Senator Brian Pettyjohn, a co-sponsor of the legislation and a member of the committee that considered the bill, echoed the concerns of his constituents who feel that it’s their body and therefore it should be their choice, not the government’s.
“There are a lot of people that are saying ‘if I want to get the vaccine then it should be my choice, the state should not be telling me that I have to get the vaccine,’” Senator Pettyjohn said. “The same thing with an isolation or quarantine. If they choose to quarantine or isolate, they want that to be their choice and not something that the government tells them to do.”

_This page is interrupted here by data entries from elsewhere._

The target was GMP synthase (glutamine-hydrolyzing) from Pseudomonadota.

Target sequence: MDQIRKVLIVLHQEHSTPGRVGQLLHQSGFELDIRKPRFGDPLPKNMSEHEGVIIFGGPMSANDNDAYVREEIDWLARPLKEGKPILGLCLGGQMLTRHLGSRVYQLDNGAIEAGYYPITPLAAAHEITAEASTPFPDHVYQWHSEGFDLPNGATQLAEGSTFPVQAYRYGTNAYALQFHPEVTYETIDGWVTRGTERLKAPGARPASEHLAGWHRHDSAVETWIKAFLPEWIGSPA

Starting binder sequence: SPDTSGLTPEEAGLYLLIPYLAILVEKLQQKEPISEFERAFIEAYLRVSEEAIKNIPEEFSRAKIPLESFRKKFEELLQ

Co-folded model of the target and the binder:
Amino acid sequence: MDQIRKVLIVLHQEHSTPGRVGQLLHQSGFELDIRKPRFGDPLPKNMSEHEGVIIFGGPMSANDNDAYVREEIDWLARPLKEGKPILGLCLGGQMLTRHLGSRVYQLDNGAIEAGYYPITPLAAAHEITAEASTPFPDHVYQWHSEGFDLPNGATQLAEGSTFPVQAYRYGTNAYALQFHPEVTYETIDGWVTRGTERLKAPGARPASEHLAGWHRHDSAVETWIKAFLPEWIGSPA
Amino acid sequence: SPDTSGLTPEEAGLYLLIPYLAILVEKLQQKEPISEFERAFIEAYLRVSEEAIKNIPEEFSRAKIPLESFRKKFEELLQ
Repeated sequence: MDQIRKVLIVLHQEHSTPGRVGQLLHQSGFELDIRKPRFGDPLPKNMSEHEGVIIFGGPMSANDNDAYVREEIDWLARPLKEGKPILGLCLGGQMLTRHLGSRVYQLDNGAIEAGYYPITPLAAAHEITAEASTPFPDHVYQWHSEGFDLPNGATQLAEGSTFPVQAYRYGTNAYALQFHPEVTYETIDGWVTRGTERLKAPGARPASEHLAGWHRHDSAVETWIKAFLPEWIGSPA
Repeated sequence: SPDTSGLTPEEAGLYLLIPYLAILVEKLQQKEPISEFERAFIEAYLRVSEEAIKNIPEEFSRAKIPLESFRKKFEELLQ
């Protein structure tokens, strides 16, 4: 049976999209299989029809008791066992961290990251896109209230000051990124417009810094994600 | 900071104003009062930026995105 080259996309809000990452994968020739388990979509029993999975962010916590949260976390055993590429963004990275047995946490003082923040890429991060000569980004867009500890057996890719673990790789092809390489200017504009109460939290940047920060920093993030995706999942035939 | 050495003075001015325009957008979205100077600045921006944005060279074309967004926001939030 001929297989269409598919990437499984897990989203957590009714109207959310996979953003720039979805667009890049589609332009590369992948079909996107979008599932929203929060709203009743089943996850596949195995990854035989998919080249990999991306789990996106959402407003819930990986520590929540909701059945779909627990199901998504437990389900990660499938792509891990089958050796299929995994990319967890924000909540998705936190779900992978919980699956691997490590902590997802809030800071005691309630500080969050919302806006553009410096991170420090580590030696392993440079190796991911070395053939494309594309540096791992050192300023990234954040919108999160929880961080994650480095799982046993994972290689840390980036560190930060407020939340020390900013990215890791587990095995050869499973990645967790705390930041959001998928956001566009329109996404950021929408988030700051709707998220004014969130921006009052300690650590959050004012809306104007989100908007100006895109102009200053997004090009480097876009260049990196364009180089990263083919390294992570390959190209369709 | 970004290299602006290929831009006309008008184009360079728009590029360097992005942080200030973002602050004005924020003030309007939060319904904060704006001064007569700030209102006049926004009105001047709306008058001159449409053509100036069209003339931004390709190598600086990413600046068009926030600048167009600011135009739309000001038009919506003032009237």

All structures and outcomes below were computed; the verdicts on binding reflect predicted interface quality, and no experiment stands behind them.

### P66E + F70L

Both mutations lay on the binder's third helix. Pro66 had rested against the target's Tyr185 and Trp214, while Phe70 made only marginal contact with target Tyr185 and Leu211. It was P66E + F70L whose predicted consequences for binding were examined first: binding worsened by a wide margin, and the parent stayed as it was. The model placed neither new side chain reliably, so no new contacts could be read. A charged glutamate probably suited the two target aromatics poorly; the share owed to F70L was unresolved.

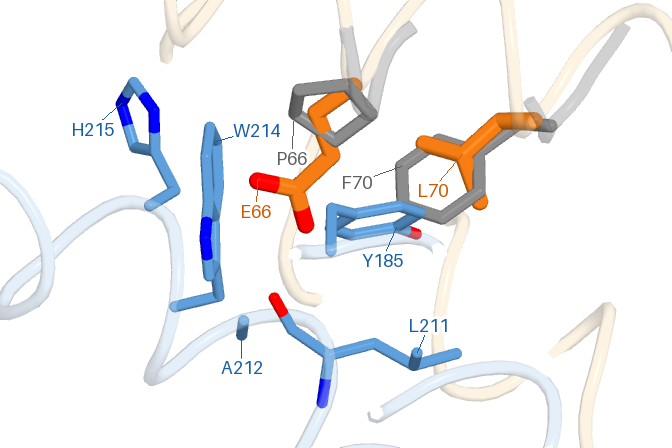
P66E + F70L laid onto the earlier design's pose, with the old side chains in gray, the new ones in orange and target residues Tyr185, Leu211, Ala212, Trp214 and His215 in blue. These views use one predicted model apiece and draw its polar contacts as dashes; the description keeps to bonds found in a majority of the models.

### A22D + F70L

Senator Lawson vowed to continue his fight and had a message for Delawareans moving forward:
“We allow them to control us, the people, we have control and we have to take it and we have to make sure they understand it is our control. That is the people’s building,” Senator Lawson said pointing at Legislative Hall. “Laws come from this building, and this building only, not from the Governor, not from court, and not from regulation. They may be seen as laws, but they are false, they are pretend legislation, they are not legislation. Anything that runs contrary to the constitution is invalid, and we are notorious for being invalid.”